_ASSIGNED TASK_
Every line in the records below with the string "blue" is to be copied out.

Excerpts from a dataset
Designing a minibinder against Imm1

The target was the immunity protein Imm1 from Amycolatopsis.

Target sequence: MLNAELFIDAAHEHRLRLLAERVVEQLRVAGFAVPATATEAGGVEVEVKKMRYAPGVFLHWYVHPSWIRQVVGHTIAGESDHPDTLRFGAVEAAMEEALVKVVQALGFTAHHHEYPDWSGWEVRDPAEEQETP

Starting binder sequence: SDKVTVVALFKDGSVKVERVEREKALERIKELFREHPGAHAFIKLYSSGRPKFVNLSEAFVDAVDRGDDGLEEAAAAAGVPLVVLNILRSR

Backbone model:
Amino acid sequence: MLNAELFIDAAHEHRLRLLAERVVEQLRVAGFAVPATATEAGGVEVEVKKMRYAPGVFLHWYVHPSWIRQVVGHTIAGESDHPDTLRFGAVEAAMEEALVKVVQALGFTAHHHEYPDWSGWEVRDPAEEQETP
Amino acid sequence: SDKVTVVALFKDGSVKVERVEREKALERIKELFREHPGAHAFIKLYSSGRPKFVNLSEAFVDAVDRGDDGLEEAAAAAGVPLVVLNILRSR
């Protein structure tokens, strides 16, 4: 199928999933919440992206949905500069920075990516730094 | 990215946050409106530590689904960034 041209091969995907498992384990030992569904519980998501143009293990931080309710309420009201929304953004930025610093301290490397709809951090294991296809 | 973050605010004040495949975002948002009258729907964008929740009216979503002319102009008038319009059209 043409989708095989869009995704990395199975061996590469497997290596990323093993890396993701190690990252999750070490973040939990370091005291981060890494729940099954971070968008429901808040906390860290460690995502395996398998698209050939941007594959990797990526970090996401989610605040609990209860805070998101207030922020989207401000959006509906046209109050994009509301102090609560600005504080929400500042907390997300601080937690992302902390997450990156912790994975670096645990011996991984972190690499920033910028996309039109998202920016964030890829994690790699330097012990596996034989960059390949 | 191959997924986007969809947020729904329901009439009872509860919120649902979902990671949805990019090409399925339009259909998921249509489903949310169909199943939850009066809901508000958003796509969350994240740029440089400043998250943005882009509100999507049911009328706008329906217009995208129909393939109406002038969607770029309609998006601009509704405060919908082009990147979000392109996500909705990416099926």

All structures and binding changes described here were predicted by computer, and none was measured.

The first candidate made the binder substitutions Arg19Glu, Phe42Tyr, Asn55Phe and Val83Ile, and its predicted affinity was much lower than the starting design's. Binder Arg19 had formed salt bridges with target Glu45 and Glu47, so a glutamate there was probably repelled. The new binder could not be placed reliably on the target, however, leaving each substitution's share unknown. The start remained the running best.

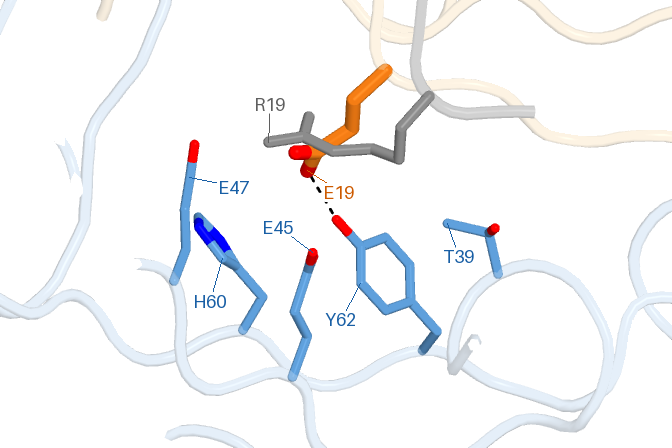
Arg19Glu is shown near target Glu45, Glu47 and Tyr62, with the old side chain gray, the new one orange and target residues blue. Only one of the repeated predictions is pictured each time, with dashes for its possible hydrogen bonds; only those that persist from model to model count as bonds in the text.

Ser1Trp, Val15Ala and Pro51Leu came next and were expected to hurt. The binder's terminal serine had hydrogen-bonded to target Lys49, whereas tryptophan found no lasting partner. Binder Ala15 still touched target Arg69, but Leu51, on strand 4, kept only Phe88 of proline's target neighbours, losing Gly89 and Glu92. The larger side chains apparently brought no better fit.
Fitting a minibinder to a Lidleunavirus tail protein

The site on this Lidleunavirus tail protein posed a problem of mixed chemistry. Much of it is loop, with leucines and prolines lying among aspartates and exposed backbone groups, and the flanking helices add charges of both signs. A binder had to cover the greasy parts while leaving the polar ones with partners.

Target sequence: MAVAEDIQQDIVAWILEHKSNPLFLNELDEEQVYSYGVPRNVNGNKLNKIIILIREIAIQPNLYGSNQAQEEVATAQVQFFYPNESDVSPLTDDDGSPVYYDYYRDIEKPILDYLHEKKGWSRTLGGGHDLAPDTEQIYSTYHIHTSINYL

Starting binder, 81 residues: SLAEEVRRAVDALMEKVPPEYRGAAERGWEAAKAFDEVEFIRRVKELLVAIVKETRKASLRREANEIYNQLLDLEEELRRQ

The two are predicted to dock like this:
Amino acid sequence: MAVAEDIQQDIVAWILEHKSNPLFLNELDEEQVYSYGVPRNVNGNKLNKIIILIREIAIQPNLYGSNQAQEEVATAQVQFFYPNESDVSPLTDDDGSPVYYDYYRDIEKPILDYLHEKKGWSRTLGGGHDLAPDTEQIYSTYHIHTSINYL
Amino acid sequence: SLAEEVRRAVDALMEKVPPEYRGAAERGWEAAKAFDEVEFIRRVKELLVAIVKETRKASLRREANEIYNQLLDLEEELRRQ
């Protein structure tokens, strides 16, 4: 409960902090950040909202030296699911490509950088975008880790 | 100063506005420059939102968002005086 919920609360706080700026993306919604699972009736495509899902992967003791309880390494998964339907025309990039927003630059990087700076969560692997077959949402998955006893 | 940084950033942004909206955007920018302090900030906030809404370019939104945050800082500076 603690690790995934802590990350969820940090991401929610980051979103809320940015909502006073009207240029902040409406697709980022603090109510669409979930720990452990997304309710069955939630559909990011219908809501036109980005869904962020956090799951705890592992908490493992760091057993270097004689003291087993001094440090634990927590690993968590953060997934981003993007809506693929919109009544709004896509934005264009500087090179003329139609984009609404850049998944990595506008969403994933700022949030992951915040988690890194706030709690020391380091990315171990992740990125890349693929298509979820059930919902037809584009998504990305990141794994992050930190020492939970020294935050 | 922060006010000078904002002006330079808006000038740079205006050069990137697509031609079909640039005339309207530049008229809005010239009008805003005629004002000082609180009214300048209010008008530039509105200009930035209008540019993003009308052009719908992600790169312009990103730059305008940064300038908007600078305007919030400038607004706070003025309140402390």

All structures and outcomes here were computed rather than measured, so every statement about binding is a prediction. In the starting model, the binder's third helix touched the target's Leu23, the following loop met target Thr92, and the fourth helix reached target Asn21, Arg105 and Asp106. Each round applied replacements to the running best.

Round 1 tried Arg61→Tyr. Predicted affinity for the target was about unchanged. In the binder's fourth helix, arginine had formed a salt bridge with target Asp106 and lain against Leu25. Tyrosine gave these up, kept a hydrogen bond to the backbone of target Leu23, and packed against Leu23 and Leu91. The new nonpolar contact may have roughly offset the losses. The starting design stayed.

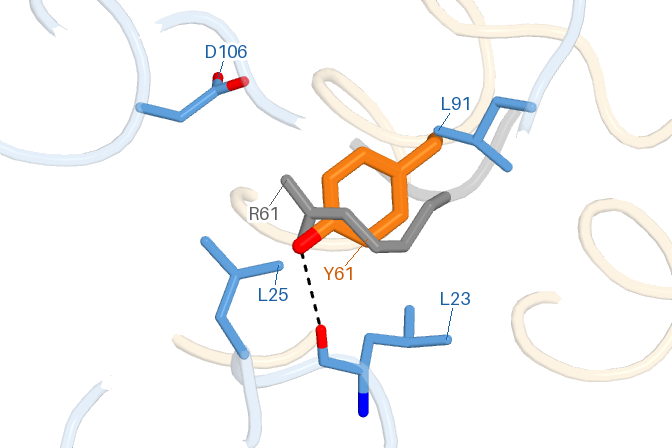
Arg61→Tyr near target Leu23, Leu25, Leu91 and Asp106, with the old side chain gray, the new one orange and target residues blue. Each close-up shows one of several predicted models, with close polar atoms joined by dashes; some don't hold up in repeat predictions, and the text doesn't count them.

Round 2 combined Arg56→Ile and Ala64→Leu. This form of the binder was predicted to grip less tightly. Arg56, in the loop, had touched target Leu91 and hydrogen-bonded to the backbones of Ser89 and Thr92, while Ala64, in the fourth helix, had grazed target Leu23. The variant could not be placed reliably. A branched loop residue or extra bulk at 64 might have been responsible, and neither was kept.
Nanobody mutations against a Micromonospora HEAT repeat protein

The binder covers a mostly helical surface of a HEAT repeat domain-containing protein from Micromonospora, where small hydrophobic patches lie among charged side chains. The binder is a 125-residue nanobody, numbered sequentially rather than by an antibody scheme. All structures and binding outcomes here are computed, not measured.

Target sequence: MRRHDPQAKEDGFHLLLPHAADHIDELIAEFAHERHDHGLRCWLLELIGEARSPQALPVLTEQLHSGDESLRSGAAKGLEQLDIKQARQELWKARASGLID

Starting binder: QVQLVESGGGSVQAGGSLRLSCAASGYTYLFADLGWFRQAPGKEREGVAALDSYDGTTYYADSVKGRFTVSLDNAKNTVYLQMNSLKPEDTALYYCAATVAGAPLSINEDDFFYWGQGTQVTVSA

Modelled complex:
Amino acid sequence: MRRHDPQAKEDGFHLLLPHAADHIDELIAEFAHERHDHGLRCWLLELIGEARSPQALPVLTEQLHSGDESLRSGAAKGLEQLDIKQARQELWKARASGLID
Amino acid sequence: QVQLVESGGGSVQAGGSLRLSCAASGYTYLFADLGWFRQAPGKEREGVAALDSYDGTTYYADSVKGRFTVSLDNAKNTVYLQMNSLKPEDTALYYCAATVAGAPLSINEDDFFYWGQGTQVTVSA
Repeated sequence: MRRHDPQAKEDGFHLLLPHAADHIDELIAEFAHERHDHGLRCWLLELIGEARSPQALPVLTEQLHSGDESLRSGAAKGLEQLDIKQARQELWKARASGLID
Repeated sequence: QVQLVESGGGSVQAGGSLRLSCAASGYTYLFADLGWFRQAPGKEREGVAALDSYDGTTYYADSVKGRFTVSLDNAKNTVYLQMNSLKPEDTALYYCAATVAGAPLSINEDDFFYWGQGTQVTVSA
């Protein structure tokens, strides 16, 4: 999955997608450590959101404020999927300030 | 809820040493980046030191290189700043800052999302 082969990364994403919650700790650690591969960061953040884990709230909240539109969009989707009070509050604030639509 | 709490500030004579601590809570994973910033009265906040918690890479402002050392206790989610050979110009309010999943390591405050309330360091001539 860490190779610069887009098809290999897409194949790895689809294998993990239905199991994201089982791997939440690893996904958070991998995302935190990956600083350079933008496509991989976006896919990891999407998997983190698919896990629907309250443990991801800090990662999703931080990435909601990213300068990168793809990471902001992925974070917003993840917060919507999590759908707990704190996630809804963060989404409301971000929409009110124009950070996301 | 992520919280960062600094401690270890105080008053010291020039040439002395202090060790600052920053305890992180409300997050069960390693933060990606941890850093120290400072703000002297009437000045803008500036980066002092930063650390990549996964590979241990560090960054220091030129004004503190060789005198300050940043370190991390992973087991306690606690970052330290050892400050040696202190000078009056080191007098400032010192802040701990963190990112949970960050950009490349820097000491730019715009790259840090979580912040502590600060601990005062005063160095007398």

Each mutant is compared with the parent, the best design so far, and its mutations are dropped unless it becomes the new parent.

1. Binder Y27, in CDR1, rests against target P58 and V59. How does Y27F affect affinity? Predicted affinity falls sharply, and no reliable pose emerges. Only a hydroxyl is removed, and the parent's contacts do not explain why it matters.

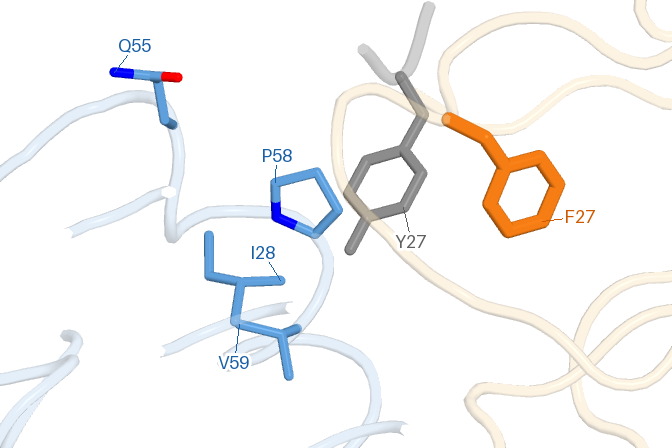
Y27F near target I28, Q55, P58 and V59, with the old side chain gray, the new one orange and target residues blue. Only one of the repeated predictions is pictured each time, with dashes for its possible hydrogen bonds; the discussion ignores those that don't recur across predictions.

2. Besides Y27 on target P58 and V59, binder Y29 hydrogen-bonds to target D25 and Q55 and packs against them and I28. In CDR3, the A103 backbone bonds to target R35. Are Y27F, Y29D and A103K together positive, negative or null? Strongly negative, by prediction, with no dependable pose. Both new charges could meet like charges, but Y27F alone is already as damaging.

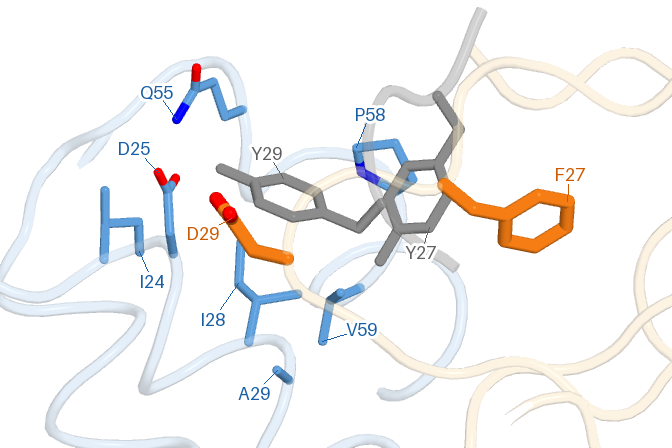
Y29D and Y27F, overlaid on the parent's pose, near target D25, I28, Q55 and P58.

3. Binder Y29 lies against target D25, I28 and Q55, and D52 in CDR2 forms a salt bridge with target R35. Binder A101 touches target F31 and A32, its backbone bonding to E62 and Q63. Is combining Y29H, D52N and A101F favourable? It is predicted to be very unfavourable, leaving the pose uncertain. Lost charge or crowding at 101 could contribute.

_ANSWER FOR THIS EXERCISE_
Arg19Glu is shown near target Glu45, Glu47 and Tyr62, with the old side chain gray, the new one orange and target residues blue. Only one of the repeated predictions is pictured each time, with dashes for its possible hydrogen bonds; only those that persist from model to model count as bonds in the text.
Arg61→Tyr near target Leu23, Leu25, Leu91 and Asp106, with the old side chain gray, the new one orange and target residues blue. Each close-up shows one of several predicted models, with close polar atoms joined by dashes; some don't hold up in repeat predictions, and the text doesn't count them.
Y27F near target I28, Q55, P58 and V59, with the old side chain gray, the new one orange and target residues blue. Only one of the repeated predictions is pictured each time, with dashes for its possible hydrogen bonds; the discussion ignores those that don't recur across predictions.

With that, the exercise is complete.